The prices of buying or building a home are skyrocketing in Australia, and the amount is so high that most people are giving up on their dreams of buying a home for their family. Moreover, a large chunk of the population is living on lease or rented apartments. Not only is this bad for the people, but it is also slowing down the construction industry leading to a loss in the overall revenue.
Therefore, to combat these issues, the Australian government has initiated the First Home Owner Grant.
Also Read: First Home Loan Deposit Scheme
What Are The Criteria To Get The First Home Owner Grant?

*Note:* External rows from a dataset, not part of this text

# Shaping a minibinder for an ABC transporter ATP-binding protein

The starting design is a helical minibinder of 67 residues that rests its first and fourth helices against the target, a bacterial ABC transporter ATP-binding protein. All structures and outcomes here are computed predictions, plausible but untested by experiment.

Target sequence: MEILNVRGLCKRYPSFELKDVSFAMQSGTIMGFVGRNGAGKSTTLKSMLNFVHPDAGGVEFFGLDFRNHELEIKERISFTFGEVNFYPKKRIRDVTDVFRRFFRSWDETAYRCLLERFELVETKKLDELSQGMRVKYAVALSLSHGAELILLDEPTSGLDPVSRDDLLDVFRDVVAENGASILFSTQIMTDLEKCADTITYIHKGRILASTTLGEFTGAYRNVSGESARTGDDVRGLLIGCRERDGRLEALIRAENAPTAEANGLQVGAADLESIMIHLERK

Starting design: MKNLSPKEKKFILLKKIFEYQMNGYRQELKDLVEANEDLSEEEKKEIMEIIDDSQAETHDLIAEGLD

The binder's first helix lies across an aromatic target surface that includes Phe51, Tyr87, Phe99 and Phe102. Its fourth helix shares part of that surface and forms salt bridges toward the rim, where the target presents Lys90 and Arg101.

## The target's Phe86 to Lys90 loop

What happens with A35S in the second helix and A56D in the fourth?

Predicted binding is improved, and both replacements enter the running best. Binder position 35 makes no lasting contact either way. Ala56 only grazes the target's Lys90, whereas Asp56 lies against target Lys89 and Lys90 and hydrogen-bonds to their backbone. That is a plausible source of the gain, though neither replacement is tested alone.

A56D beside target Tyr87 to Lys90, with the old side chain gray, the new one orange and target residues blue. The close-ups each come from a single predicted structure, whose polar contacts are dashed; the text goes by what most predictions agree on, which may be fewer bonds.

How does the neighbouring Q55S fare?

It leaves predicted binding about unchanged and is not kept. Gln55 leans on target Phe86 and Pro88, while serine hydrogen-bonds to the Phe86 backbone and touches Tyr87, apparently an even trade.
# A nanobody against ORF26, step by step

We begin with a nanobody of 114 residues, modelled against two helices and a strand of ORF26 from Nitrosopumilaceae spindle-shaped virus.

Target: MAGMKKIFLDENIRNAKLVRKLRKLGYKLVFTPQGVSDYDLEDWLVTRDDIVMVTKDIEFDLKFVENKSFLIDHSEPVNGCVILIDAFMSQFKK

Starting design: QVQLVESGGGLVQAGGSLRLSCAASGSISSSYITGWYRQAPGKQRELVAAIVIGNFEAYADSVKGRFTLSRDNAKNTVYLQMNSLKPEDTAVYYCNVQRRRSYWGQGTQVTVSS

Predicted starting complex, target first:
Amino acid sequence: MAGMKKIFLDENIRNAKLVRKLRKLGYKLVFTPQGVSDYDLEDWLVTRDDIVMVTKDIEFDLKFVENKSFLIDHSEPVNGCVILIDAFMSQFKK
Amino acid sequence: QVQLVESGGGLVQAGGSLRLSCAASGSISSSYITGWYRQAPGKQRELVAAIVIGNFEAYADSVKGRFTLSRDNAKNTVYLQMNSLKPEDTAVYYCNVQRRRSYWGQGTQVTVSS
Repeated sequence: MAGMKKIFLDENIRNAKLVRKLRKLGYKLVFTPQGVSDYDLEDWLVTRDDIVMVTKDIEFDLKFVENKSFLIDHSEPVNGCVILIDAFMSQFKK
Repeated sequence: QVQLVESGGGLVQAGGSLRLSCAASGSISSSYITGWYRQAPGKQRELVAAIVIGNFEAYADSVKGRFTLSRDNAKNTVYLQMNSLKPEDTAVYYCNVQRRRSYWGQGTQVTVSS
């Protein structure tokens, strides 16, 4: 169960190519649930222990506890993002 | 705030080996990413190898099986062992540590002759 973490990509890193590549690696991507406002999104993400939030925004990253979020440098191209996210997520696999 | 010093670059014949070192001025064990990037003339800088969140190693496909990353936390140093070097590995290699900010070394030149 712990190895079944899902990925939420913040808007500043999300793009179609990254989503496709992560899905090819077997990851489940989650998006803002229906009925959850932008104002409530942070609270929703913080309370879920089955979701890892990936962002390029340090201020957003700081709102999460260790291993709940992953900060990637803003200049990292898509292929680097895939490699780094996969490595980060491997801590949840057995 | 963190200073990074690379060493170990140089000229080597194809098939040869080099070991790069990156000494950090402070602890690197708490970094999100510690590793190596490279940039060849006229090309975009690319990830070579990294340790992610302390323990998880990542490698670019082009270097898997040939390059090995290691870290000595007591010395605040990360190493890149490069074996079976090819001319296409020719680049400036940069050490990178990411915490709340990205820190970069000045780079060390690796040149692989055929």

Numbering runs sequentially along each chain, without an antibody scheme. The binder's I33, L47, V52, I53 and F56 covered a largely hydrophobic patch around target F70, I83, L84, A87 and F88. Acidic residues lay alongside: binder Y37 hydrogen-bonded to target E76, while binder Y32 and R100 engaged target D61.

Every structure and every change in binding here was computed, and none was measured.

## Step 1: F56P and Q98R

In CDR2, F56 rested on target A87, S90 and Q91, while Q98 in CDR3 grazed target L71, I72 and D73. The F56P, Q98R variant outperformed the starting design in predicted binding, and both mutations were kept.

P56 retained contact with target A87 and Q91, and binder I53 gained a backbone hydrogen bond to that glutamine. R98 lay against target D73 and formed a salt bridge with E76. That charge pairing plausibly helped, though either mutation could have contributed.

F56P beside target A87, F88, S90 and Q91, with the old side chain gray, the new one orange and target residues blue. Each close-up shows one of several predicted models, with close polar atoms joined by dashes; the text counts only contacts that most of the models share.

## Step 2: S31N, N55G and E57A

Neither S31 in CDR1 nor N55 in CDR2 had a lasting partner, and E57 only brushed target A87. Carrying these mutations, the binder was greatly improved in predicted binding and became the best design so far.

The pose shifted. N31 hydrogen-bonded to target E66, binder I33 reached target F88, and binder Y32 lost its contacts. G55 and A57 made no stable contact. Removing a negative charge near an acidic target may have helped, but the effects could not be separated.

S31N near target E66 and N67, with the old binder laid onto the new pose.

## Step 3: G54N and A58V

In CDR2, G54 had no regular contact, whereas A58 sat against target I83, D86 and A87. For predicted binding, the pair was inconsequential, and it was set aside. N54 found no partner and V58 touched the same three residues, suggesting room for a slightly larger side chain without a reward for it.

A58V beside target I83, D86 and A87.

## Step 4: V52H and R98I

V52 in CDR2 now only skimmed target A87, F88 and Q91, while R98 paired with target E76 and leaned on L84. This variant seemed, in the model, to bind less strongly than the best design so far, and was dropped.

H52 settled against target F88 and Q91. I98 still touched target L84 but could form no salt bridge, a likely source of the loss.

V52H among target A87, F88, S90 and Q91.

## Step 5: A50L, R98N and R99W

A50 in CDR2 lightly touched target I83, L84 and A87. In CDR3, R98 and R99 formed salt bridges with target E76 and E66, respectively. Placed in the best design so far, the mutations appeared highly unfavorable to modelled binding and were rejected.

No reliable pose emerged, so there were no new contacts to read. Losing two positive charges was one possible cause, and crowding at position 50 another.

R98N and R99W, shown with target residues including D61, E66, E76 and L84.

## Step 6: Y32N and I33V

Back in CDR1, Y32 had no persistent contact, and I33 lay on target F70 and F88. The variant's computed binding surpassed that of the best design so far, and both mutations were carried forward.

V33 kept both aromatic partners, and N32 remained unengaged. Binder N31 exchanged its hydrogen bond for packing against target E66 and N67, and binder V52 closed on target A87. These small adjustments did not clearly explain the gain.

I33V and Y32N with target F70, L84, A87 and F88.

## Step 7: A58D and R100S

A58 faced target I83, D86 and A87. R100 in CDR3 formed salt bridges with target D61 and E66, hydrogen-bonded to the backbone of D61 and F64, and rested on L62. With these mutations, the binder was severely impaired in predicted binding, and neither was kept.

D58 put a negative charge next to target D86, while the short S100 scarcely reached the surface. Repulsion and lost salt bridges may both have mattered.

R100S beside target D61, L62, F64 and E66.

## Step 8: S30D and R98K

Before we get started, one important factor to know is that only if you signed your first home contract after 1st July 2013 or not. Moreover, your first home cannot be your real estate investment that you lease out on Airbnb or are already living in it. Your brand new home must cost you less than $750,000 and can be one you’re making out of a demolished building.
Apart from that, you have to take care of the following things before applying for the First Home Owner Grant:
- If you or your partner has received the FHOG in Australia
- If either of you owned a house before independently or jointly
- Owned a house partly or jointly and lived in it for at least six months after 2000
However, if you bought a home after 2000 but, instead of living in it, you rented it out. So, it will not be taken into consideration as your first residence. In this case, you can apply for the First Home Owner Grant.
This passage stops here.